Douglas was about to start his third head coach in two seasons with the hire of new Vol coach Derek Dooley in January. Off-the-field troubles, battling depression among them, were also taking their toll. Burnett, who’d shown well in last season’s New Orleans Bowl, completing one of his two touchdown passes on the year, was in no mood for his third offensive coordinator with the Blue Raiders in two seasons.
“I knew I was going to transfer before the semester ended at Middle,” Burnett said.
Clendenen, Douglas and Burnett said they each weighed their options, but following Burnett’s lead quickly emerged as the way to go. When the record-setting Rebel passer decided to visit Arizona Western, Clendenen and Douglas tagged along.
“I wasn’t really considering the juco route at first,” Douglas said. “By the end of the trip, we were pretty solid about going out there.”
Leaving the schools they’d signed with for Arizona Western was tough on all three, but Douglas’ decision to leave the Vols was especially tough.
David Douglas had played right tackle on Tennessee’s 1986 Sugar Bowl-winning team. Aaron would move from tight end to tackle under one-year head coach Lane Kiffin last season, going on to earn freshman All-American honors. He would wear his father’s No. 78 as well.
Adding more to the legacy equation, Karla Horton Douglas had been member of Pat Summitt’s first national championship team at Tennessee.
When a combination of factors led to the realization it just wasn’t going to work for him at Tennessee, Aaron informed Dooley before spring practice he was leaving the program. The backlash from Tennessee fans was often scathing.
“I bleed orange,” Douglas said. “I’m always going to love Tennessee. You can’t take that year away from me that I had at Tennessee, but, with everything going on over there, this is in my heart. I felt this was the best decision for me.”
It took a while to get going again, he said. Keith Harris, a family friend and owner of Dynabody Fitness in Maryville, hired Douglas for the summer to get the ball rolling. Burnett, Clendenen and Douglas have trained at Dynabody the last three months. After dropping to 245 pounds during the spring, Douglas has muscled back up to 275.
One the nation’s top recruits his senior year at Maryville, Douglas could easily have left Tennessee for another Division I program. Rather than sit a year after transferring, he said he felt it important to get back on the playing field as fast possible.
“I’ll think I’ll benefit more by just playing games,” Douglas said. “It’s a heartfelt decision, and I’m rolling with it.”
A fresh start in Arizona could pay off in more ways than one.
“They told me I’ll be running tackle and tight end drills,” Douglas said, “so I’ll probably have two jerseys.”
The number on the jersey had a lot to do with Clendenen joining Burnett and Douglas in Yuma.
Burnett first sent the Arizona Western staff footage of his days at Maryville.
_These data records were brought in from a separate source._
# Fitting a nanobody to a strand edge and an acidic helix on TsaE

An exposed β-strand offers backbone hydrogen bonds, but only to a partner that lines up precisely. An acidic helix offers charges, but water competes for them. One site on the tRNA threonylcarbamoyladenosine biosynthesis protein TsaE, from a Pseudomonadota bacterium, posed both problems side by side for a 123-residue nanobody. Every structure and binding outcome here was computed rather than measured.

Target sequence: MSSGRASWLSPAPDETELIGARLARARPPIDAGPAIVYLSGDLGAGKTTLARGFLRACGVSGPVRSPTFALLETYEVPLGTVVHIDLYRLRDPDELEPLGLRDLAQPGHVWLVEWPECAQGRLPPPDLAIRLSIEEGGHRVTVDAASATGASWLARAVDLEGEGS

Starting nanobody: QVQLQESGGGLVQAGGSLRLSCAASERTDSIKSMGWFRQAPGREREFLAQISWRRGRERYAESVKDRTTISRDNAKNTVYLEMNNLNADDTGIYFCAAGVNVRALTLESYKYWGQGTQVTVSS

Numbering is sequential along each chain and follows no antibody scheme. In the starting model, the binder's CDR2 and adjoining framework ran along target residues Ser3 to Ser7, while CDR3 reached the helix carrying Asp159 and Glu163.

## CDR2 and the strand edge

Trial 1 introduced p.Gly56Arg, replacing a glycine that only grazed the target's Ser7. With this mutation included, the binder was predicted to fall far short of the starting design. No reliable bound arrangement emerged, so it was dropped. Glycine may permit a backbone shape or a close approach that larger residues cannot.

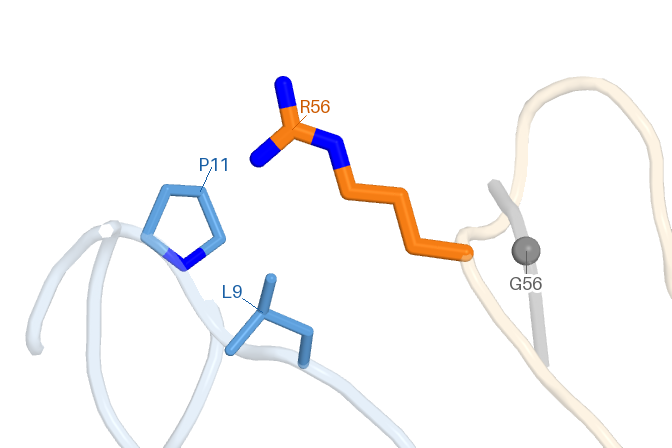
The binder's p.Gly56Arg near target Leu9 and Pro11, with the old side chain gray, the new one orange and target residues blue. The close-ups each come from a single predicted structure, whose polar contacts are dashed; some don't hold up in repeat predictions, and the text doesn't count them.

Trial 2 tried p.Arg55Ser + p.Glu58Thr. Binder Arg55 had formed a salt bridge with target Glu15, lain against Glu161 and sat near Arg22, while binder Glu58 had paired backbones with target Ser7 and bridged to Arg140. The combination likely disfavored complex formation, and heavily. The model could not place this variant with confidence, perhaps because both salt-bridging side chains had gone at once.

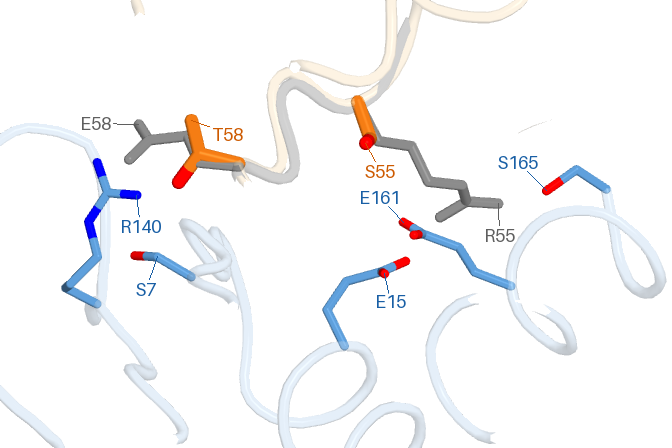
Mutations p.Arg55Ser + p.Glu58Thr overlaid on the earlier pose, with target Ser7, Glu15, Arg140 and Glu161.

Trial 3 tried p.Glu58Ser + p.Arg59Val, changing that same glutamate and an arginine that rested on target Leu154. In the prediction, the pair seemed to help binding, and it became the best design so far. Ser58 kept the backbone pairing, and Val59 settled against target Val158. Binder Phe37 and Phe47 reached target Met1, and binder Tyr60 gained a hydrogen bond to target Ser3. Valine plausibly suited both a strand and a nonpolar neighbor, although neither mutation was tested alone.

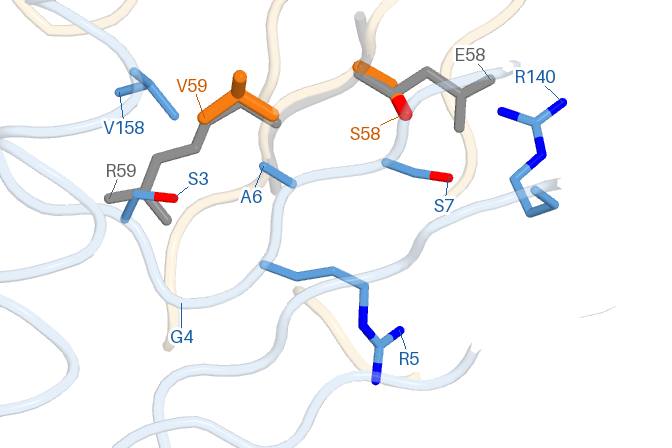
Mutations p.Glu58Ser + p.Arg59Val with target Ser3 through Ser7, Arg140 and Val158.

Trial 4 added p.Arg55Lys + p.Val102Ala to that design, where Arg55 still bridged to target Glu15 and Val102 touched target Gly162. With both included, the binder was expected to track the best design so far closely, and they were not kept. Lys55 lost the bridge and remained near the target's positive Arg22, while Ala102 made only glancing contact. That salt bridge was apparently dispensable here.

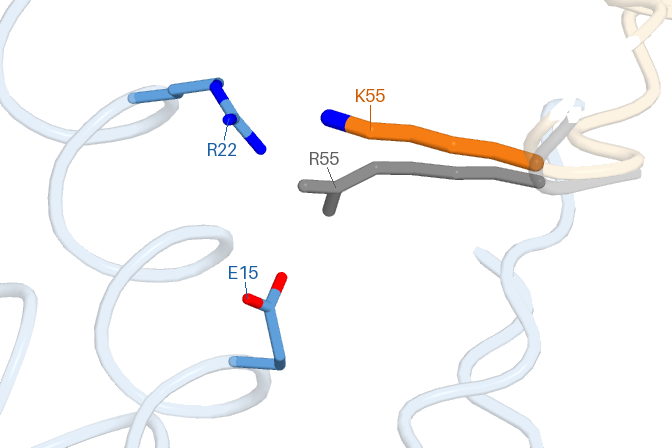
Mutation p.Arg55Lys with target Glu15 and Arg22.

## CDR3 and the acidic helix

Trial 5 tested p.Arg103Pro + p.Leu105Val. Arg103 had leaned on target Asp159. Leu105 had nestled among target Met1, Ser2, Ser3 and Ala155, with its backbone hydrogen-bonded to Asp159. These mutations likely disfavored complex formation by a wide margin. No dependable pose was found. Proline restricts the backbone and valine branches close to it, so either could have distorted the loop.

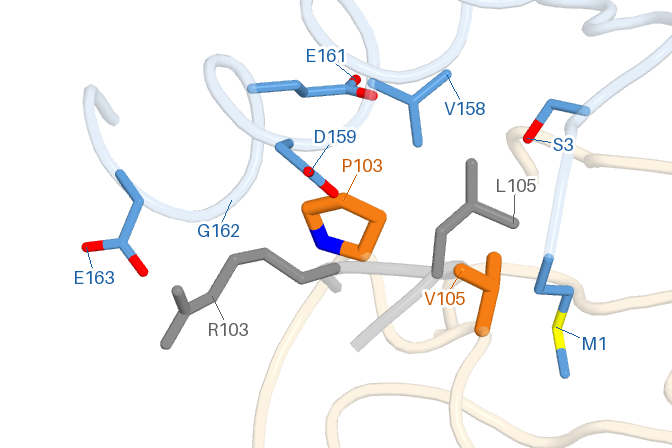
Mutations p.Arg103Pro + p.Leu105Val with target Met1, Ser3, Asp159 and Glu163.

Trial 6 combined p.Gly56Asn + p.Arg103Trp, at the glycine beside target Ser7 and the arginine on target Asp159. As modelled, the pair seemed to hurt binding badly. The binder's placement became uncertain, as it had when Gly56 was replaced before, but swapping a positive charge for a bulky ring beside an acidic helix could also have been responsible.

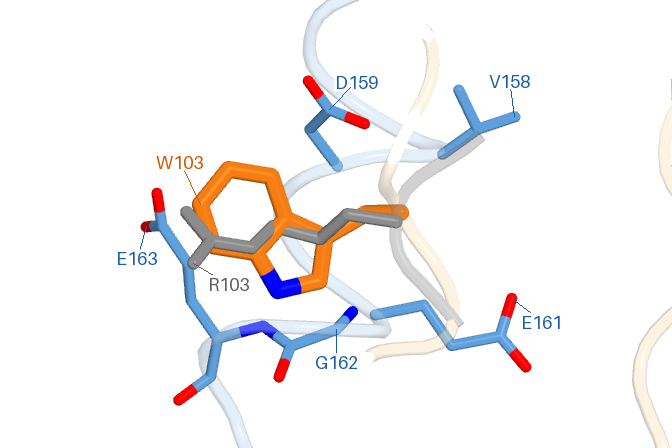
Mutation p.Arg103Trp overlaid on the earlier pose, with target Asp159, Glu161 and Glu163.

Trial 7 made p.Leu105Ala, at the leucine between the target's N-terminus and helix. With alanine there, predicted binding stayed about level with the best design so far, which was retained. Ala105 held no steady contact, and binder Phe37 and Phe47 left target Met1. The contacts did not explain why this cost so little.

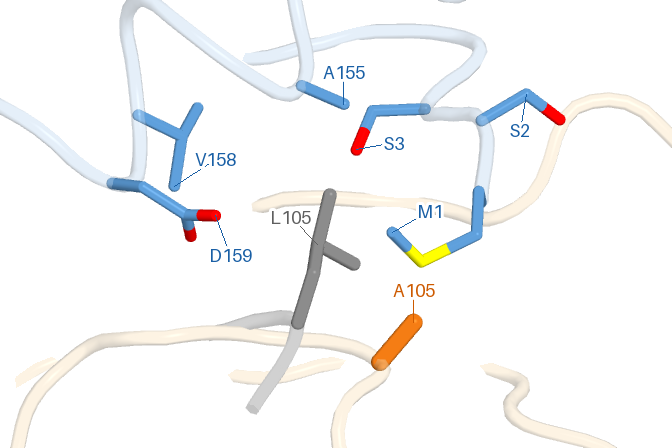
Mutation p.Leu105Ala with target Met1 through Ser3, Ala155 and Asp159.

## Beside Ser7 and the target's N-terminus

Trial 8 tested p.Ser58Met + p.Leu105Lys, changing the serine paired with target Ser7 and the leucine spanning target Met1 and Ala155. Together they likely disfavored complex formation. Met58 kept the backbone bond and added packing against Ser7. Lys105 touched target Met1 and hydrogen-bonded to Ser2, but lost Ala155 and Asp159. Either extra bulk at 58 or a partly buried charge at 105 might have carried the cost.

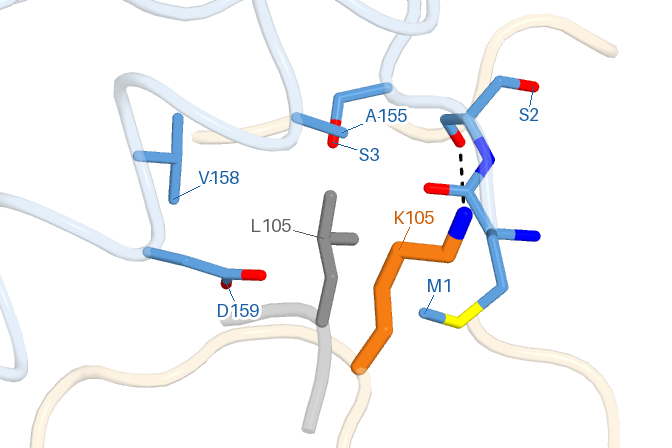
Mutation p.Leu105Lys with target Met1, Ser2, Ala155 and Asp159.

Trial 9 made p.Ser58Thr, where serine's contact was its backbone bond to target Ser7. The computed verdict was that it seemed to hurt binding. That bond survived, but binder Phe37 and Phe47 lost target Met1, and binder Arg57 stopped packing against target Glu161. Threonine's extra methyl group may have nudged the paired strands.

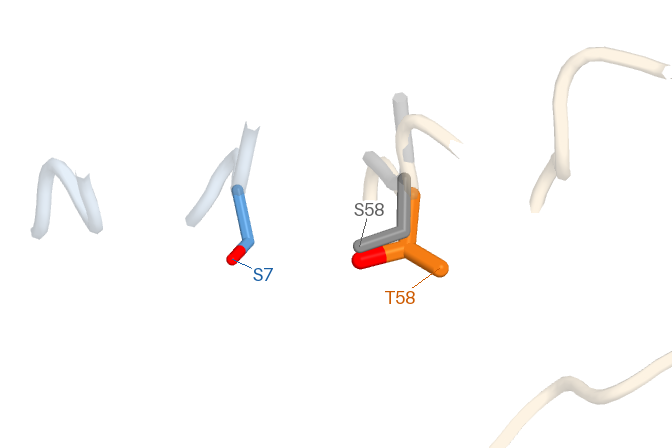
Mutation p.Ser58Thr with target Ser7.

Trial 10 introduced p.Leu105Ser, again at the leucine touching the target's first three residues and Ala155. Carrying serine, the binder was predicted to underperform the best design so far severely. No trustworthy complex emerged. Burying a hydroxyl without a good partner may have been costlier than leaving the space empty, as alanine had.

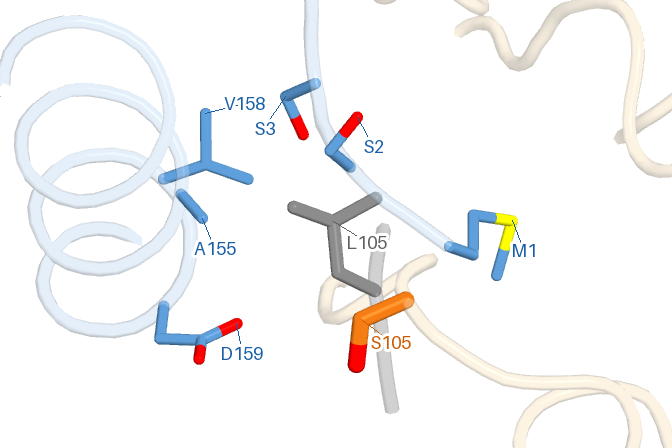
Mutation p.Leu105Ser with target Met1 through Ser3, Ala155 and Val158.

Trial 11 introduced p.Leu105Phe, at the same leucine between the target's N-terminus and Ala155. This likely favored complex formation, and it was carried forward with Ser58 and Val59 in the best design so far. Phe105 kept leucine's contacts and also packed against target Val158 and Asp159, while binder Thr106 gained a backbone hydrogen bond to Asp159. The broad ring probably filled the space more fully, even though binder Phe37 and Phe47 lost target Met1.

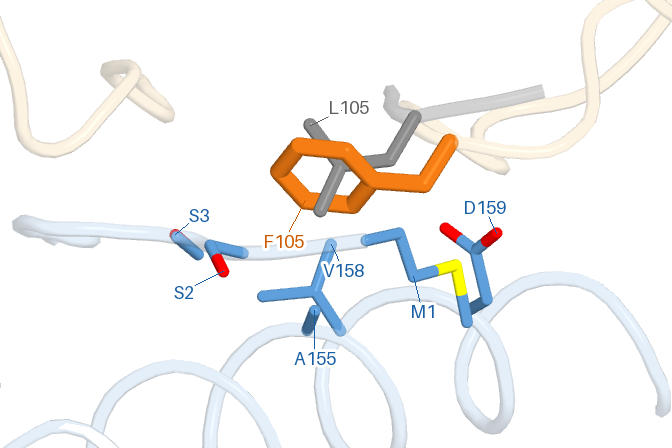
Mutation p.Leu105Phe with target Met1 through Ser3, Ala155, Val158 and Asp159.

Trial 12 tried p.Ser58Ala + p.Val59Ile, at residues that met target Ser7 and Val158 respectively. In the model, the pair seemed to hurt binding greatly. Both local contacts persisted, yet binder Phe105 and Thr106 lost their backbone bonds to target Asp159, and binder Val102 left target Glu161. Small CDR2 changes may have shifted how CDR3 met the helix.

After looking it over, and advising Burnett they liked what they saw, Burnett said the Western staff next asked: “’Who’s No. 11?’”
Clendenen said he’d talked to Tusculum coaches about playing time this spring. By then, though, like Burnett, he’d already made up his mind to leave.
“I was supposed to be in the rotation (this fall),” he said, “and I guess I didn’t want to take the chance.”
Clendenen said he looked at his options when the decision was made to leave Tusculum, but there really was no choice at all. He’d flourished his senior year at Maryville running under Burnett’s passes. The chance to do so again was not to be missed.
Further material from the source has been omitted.